(Stored data)
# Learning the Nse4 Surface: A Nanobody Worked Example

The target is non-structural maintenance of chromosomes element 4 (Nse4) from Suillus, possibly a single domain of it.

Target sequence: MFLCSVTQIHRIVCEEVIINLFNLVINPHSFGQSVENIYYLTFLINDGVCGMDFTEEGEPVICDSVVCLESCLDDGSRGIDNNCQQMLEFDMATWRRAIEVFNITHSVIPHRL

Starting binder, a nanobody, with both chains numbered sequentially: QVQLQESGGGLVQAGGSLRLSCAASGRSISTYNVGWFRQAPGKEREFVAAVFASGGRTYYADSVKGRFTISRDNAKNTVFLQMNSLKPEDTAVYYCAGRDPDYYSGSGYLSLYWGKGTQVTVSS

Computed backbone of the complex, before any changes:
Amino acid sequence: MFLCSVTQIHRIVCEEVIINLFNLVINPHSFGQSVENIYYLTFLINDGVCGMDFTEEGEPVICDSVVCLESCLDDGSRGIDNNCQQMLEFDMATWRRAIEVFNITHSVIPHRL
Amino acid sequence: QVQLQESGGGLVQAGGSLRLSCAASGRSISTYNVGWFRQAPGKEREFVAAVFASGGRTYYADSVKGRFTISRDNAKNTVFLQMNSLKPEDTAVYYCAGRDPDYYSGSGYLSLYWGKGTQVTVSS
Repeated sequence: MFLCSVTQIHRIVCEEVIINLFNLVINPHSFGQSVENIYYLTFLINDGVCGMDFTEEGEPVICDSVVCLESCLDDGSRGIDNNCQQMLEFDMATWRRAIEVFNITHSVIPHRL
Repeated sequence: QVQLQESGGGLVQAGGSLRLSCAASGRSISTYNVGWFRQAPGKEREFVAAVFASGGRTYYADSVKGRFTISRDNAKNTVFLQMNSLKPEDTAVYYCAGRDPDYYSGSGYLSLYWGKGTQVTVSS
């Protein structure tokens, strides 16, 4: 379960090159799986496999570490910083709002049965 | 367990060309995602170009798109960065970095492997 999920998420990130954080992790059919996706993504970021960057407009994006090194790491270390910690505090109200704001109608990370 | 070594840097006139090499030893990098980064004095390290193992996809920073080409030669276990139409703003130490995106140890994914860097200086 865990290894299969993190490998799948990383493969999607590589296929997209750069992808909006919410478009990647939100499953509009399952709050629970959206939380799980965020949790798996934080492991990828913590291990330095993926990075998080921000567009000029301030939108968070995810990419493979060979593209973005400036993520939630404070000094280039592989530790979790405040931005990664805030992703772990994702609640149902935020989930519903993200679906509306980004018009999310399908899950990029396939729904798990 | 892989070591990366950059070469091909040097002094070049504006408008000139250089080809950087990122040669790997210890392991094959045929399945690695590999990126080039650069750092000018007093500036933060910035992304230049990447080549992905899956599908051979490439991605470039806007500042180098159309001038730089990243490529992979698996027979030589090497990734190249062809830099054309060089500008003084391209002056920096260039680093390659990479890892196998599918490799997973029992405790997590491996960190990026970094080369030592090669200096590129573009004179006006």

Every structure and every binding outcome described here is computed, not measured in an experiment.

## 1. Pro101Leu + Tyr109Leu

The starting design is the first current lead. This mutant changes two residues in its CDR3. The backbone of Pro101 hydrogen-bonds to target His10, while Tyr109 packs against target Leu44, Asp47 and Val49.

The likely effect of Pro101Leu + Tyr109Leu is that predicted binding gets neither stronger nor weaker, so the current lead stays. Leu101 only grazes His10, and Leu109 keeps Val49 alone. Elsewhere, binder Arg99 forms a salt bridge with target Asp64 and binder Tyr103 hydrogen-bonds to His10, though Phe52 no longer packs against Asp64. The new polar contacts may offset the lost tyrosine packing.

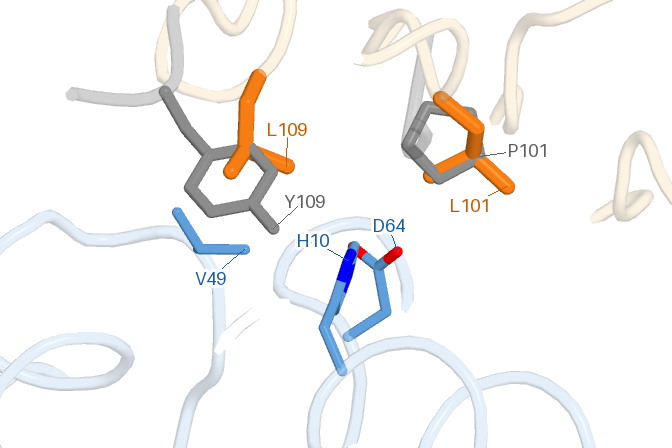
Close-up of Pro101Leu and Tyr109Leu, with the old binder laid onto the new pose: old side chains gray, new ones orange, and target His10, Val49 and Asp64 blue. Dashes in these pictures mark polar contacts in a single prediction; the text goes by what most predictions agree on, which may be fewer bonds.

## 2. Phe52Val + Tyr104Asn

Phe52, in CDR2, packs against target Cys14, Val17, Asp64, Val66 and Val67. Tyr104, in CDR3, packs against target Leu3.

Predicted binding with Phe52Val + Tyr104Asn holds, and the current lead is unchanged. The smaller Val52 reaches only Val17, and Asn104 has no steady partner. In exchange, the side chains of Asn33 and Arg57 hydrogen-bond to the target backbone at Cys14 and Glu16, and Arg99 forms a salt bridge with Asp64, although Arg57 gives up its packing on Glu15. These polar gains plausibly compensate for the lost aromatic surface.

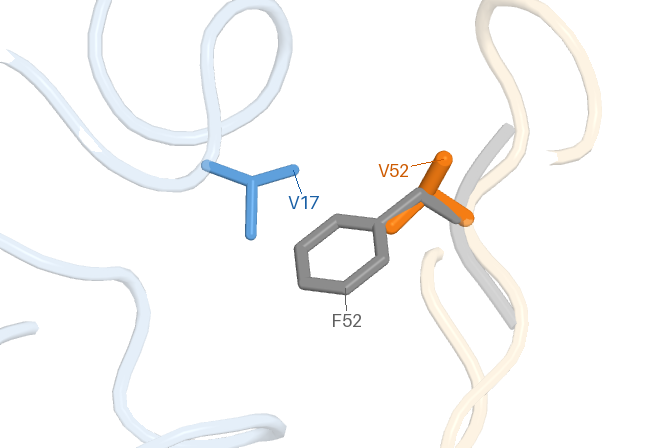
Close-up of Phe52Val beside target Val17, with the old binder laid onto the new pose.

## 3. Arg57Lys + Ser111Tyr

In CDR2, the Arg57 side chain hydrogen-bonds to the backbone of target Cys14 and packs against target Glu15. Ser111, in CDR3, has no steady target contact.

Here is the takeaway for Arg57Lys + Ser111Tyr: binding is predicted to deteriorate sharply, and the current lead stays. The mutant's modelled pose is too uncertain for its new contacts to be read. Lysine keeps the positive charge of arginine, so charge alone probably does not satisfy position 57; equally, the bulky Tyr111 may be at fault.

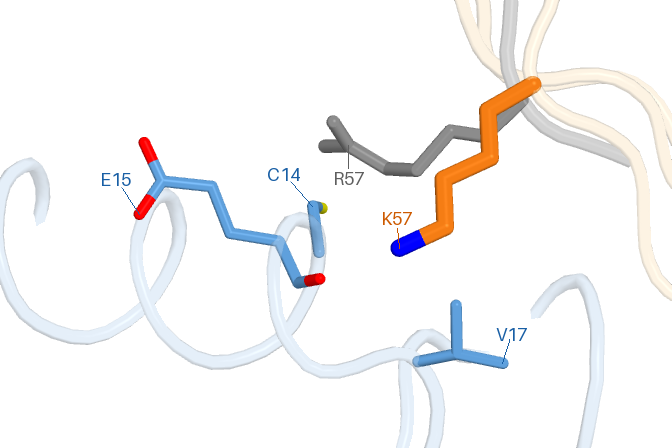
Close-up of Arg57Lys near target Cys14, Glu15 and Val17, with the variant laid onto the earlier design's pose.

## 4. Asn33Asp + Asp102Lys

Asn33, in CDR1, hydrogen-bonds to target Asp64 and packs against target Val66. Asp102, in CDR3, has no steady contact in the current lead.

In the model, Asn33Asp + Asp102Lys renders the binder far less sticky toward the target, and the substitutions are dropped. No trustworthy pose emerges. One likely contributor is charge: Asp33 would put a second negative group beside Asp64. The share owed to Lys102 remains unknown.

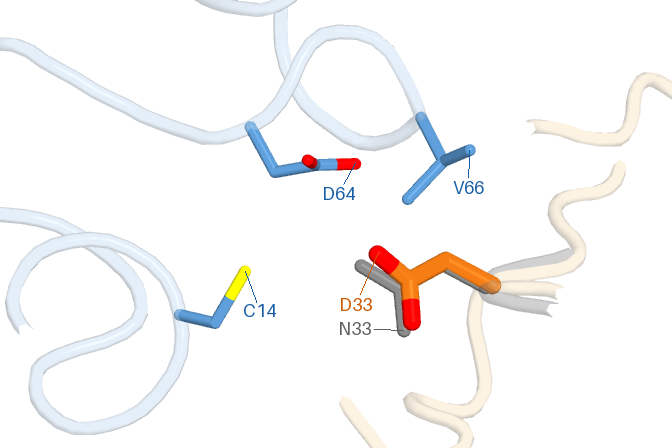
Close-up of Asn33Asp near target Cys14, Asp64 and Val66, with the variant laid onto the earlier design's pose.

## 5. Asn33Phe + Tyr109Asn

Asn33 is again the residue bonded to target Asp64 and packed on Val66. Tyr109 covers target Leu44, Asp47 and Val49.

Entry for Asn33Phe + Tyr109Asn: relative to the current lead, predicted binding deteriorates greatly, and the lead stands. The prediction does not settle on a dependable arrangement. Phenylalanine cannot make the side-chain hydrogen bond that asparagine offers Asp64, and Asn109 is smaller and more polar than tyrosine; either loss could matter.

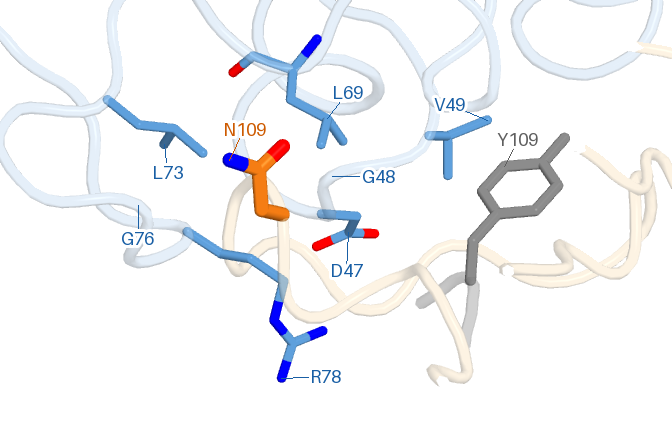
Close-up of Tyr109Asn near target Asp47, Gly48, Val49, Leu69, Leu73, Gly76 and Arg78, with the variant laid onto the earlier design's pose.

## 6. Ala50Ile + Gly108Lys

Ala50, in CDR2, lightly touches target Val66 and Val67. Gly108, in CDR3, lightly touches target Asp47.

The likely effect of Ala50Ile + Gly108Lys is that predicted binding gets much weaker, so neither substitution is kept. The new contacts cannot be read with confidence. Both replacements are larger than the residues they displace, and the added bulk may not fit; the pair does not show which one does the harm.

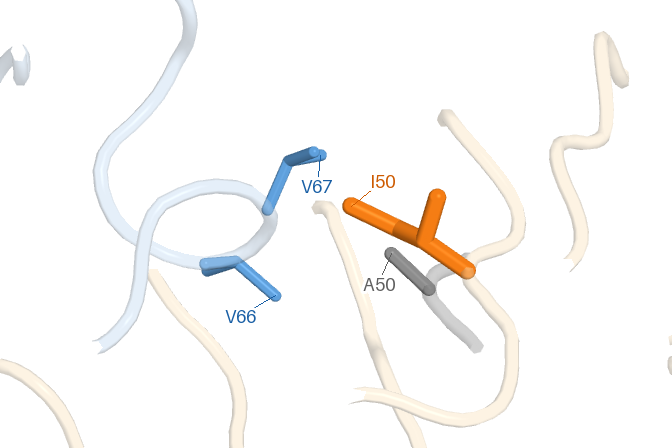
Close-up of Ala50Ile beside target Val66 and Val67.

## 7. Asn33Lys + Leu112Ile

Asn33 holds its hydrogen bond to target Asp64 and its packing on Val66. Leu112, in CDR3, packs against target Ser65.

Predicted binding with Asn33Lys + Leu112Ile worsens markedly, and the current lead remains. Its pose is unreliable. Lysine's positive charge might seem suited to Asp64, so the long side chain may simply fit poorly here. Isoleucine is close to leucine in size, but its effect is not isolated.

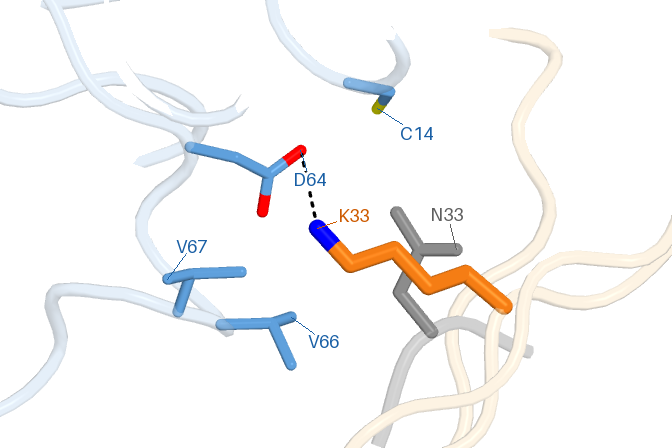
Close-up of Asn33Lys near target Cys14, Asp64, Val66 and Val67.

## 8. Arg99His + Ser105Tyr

### WORK TASK
Starting at the line that has "## 6. Ala50Ile + Gly108Lys" in the records above, restate word for word every line until the one that has "The likely effect of Ala50Ile", and include that one as well.

### TASK RESPONSE
## 6. Ala50Ile + Gly108Lys

Ala50, in CDR2, lightly touches target Val66 and Val67. Gly108, in CDR3, lightly touches target Asp47.

The likely effect of Ala50Ile + Gly108Lys is that predicted binding gets much weaker, so neither substitution is kept. The new contacts cannot be read with confidence. Both replacements are larger than the residues they displace, and the added bulk may not fit; the pair does not show which one does the harm.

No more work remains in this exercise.